In the two hours during which the train circled the burning city war was before us in its most hateful aspect.
In other wars I have watched men on one hilltop, without haste, without heat, fire at men on another hill, and in consequence on both sides good men were wasted. But in those fights there were no women or children, and the shells struck only vacant stretches of veldt or uninhabited mountain sides.
At Louvain it was war upon the defenseless, war upon churches, colleges, shops of milliners and lace-makers; war brought to the bedside and the fireside; against women harvesting in the fields, against children in wooden shoes at play in the streets.
At Louvain that night the Germans were like men after an orgy.
There were fifty English prisoners, erect and soldierly. In the ocean of gray the little patch of khaki looked pitifully lonely, but they regarded the men who had outnumbered but not defeated them with calm uncurious eyes. In one way I was glad to see them there. Later they will bear witness. They will tell how the enemy makes a wilderness and calls it war.
Outside the station in the public square the people of Louvain passed in an unending procession, women bareheaded, weeping, men carrying the children asleep on their shoulders, all hemmed in by the shadowy army of gray wolves. Once they were halted, and among them were marched a line of men. These were on their way to be shot. And, better to point the moral, an officer halted both processions, and, climbing to a cart, explained why the men were to die. He warned others not to bring down upon themselves a like vengeance.
As those being led to spend the night in the fields looked across to those marked for death they saw old friends, neighbors of long standing, men of their own household. The officers bellowing at them from the cart was illuminated by the headlights of an automobile.
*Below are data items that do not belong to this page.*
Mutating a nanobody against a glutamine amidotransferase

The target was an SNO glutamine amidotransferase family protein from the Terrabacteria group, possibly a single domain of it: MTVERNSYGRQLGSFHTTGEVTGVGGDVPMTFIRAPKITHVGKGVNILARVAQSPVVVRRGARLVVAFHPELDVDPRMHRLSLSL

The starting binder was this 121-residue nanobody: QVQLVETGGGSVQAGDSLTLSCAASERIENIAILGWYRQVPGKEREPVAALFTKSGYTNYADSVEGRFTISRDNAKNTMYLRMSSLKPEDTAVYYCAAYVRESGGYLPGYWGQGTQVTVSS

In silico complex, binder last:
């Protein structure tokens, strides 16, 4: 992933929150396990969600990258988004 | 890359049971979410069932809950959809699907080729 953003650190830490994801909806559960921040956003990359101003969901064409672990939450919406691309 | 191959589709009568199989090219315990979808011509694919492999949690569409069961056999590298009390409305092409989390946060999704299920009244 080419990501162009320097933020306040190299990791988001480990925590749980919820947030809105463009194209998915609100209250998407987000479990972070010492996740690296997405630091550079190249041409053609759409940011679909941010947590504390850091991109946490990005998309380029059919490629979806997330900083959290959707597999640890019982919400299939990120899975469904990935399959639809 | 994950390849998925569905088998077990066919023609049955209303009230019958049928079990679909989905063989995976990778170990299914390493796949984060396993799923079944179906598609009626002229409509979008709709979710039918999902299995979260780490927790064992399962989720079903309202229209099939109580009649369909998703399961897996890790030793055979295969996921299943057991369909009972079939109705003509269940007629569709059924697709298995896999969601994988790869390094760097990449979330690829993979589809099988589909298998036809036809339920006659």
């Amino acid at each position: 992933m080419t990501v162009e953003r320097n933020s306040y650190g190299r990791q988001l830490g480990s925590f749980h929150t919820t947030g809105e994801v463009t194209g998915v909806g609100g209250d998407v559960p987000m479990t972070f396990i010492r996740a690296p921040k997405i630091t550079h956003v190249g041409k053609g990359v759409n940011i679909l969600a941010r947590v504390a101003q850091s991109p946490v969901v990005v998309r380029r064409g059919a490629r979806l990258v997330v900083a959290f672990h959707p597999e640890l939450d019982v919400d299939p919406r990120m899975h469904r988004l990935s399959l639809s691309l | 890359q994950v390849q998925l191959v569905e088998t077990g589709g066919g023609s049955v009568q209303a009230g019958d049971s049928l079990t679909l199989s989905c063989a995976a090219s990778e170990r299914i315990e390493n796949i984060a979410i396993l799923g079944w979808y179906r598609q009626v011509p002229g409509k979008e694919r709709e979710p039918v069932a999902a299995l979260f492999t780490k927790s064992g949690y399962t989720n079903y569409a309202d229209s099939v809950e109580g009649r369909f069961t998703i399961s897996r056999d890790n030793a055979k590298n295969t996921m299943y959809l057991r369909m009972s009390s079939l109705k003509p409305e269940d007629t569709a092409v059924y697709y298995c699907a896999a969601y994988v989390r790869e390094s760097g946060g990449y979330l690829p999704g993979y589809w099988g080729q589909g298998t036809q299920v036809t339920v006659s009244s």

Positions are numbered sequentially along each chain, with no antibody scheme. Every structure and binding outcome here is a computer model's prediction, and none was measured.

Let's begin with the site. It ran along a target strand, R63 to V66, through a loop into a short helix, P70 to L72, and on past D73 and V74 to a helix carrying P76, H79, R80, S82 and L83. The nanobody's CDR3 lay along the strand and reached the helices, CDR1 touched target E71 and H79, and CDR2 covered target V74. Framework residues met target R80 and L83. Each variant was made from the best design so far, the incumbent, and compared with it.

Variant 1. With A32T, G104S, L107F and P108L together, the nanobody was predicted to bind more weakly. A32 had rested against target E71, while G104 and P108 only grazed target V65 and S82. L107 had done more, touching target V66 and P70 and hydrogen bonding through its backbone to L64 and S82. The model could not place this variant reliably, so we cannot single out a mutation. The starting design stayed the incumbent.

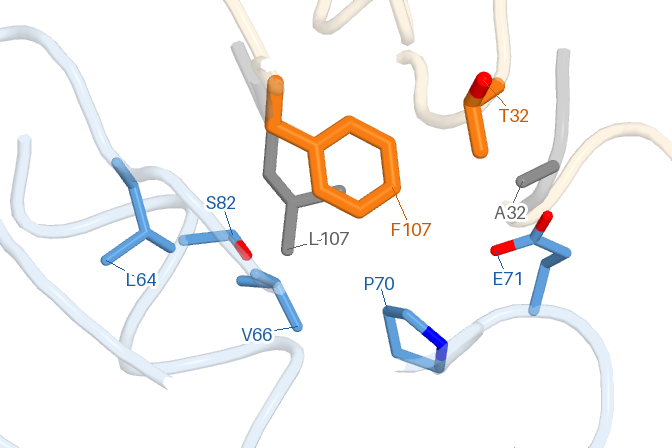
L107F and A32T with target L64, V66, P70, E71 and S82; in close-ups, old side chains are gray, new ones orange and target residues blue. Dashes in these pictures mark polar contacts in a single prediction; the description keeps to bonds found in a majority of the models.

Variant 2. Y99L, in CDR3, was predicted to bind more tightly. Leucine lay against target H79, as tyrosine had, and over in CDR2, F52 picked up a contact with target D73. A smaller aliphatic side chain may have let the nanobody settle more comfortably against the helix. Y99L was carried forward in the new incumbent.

He looked like an actor in a spotlight on a darkened stage.
It was all like a scene upon the stage, unreal, inhuman. You felt it could not be true. You felt that the curtain of fire, purring and crackling and sending up hot sparks to meet the kind, calm stars, was only a painted backdrop, that the reports of rifles from the dark ruins came from blank cartridges, and that these trembling shopkeepers and peasants ringed in bayonets would not in a few minutes really die, but they themselves and their homes would be restored to their wives and children.
You felt it as only a nightmare, cruel and uncivilized. And then you remembered that the German Emperor has told us what it is. It is his Holy War.